Jan 102013
 January 10, 2013  Posted by  Breaches, Court, Featured News

What do you mean by e-mail being “in electronic storage” and what do you mean by “for backup protection?” Will SCOTUS agree to hear a case on the Stored Communications Act?

Back in 2010, I noted a ruling by the South Carolina Court of Appeals in Jennings v. Jennings,. In that case, Holly Broome, Gail Jenning’s daughter-in-law, had accessed Lee Jenning’s Yahoo e-mail account by changing his password. Broome then read and printed copies of the e-mails between Lee Jennings and his girlfriend. The printed copies were given to the wife’s attorney and private investigator involved in the Jennings’ divorce action.

When the husband discovered what Holly Broome had done, he sued her, his wife, his wife’s attorney, and the private investigator, alleging, in part, violations of Section 2701 of the Stored Communications Act.

The trial court granted summary judgement to the defendants, but the appeals court reversed and remanded, in part, agreeing with the husband’s argument that the case against Broome should be allowed to go to trial. The court affirmed the lower court’s ruling dismissing the claims against the wife and others, however.  But in October 2012, the Supreme Court of South Carolina reversed the appellate court’s ruling as to whether Broome’s actions might constitute a violation of the SCA. The court held that the e-mails were not “in electronic storage,” and that the prong about “for backup protection” had not been met:

After opening them, Jennings left the single copies of his e-mails on the Yahoo! server and apparently did not download them or save another copy of them in any other location. We decline to hold that retaining an opened e-mail constitutes storing it for backup protection under the Act.
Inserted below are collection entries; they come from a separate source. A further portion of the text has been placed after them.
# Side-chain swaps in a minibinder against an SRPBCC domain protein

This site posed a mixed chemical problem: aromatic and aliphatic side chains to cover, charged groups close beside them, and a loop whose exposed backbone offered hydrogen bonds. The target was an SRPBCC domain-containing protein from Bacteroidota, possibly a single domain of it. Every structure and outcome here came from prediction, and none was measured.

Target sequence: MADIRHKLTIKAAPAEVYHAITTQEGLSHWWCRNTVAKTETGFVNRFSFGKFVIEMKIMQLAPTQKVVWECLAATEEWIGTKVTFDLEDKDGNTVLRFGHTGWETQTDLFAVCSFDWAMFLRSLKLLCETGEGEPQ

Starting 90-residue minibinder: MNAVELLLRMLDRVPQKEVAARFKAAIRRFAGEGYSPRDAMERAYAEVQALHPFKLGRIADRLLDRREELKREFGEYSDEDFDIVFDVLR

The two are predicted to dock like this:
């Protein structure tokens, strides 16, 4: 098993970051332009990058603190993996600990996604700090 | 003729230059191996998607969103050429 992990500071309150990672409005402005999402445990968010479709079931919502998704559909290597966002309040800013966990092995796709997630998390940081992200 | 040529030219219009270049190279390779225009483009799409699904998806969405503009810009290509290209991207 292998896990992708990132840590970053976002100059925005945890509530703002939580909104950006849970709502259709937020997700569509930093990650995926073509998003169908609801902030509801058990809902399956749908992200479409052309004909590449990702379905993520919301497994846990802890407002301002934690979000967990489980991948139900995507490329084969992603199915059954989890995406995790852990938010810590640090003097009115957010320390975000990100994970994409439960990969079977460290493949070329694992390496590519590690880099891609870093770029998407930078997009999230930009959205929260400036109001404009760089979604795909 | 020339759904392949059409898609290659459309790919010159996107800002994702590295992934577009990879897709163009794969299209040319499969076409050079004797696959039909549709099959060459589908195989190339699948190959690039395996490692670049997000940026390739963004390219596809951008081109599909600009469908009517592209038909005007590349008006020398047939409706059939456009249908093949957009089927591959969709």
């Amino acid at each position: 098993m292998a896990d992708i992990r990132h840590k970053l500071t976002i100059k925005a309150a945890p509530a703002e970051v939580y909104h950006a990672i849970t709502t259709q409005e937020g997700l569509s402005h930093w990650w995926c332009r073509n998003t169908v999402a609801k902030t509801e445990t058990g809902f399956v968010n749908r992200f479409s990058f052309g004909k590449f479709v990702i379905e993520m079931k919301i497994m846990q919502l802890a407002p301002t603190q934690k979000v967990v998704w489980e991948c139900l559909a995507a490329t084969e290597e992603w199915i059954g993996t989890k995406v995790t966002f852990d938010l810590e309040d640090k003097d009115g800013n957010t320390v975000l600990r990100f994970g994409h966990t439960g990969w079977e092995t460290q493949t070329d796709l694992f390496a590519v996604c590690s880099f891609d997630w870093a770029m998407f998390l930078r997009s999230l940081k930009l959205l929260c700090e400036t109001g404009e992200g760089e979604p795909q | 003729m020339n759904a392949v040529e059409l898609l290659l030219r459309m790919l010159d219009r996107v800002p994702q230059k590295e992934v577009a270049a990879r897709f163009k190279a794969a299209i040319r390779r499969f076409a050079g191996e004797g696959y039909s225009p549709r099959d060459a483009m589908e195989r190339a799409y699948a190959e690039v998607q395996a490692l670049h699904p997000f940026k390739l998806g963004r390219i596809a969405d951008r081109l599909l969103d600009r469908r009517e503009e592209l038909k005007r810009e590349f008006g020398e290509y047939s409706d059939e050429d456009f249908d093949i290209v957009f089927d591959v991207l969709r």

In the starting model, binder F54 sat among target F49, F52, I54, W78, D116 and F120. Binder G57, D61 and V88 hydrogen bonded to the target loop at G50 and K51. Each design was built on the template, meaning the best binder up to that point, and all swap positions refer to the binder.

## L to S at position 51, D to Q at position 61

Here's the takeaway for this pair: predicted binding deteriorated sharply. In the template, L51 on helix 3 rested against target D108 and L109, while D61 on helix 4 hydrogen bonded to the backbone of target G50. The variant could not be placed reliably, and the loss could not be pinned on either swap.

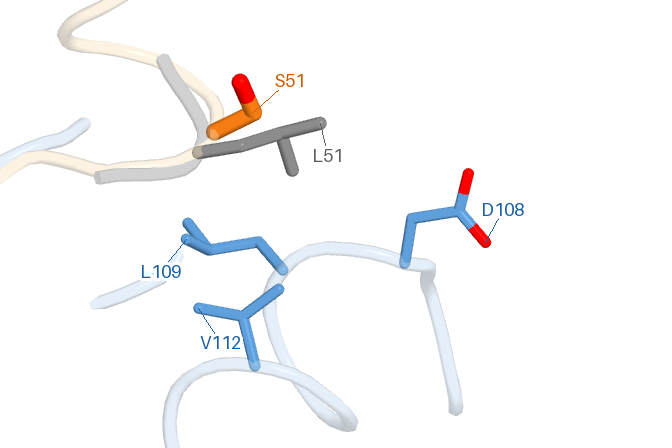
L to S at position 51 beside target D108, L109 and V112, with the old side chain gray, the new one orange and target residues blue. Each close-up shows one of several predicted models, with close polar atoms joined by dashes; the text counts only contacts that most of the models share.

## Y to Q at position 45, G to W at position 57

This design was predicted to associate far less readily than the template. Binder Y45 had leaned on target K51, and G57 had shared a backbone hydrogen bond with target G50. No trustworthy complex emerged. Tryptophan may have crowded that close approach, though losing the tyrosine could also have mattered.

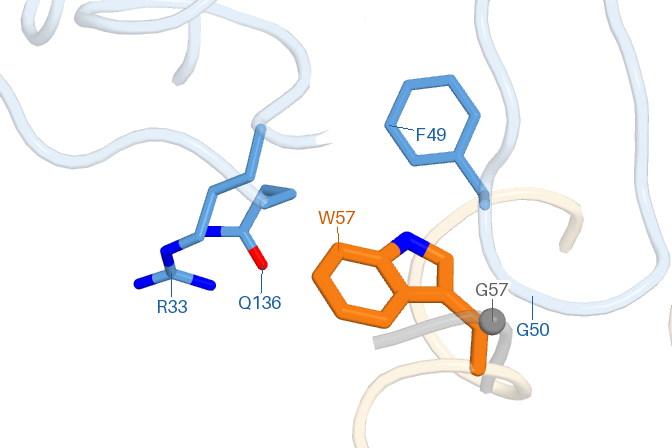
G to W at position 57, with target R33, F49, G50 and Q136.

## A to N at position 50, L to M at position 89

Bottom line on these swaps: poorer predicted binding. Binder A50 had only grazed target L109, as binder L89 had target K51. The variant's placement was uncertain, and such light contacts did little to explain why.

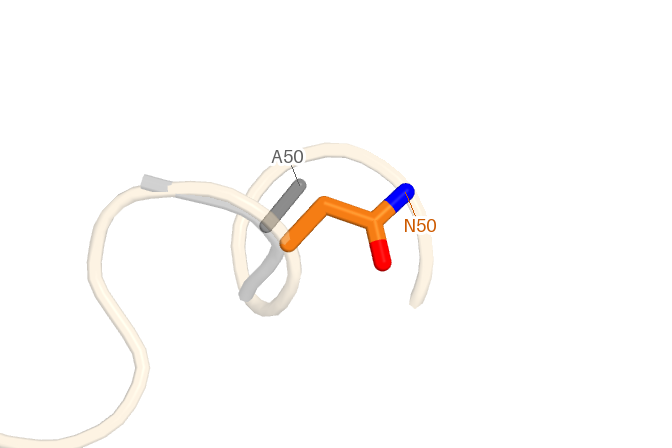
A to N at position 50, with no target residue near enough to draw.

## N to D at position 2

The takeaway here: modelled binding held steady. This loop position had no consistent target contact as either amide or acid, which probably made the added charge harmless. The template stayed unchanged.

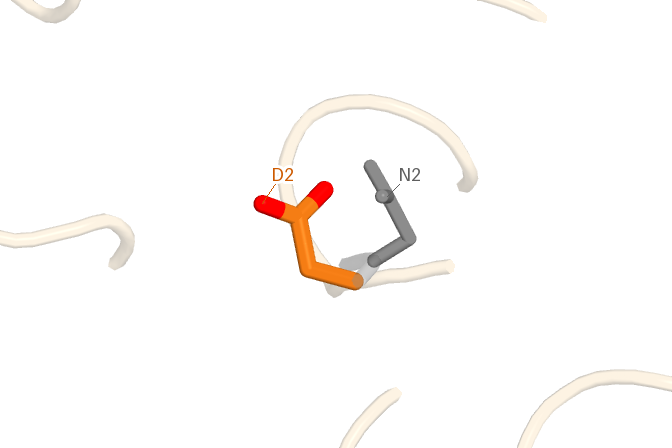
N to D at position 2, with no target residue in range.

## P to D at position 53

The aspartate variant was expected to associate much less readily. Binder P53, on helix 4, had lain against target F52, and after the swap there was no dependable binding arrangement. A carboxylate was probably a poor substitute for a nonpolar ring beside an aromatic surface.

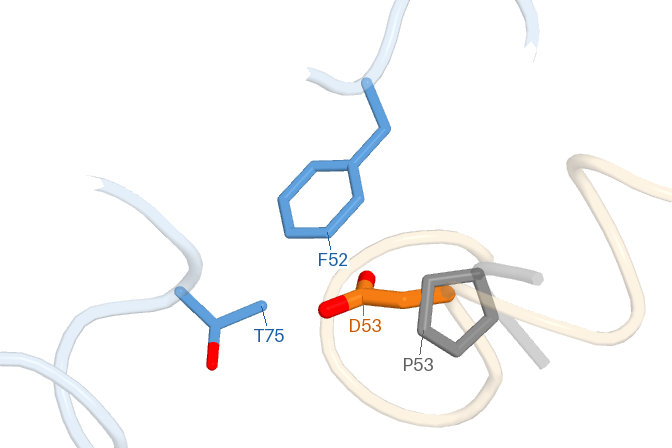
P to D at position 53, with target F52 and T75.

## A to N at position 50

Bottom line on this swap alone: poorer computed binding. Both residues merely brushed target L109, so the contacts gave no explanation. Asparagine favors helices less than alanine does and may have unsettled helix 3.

The ordinary meaning of the word “backup” is “one that serves as a substitute or support.” Merriam-Webster Dictionary, http://www.merriamwebster.com/dictionary/backup. Thus, Congress’s use of “backup” necessarily presupposes the existence of another copy to which this e-mail would serve as a substitute or support. We see no reason to deviate from the plain, everyday meaning of the word “backup,” and conclude that as the single copy of the communication, Jennings’ e-mails could not have been stored for backup protection.

Accordingly, we find these e-mails were not in electronic storage. We emphasize that although we reject the contention that Broome’s actions give rise to a claim under the SCA, this should in no way be read as condoning her behavior. Instead, we only hold that she is not liable under the SCA because the e-mails in question do not meet the definition of “electronic storage” under the Act.

As Cyrus Farivar reported at the time:

In a case decided on Wednesday, the South Carolina Supreme Court ruled that accessing someone’s online e-mail without their permission doesn’t violate the 1986-era Stored Communications Act (SCA). Though they differed in their reasoning, the justices were unanimous in ruling that e-mail stored in the cloud (like Gmail or Yahoo Mail) does not meet the definition of electronic storage as written in the statute.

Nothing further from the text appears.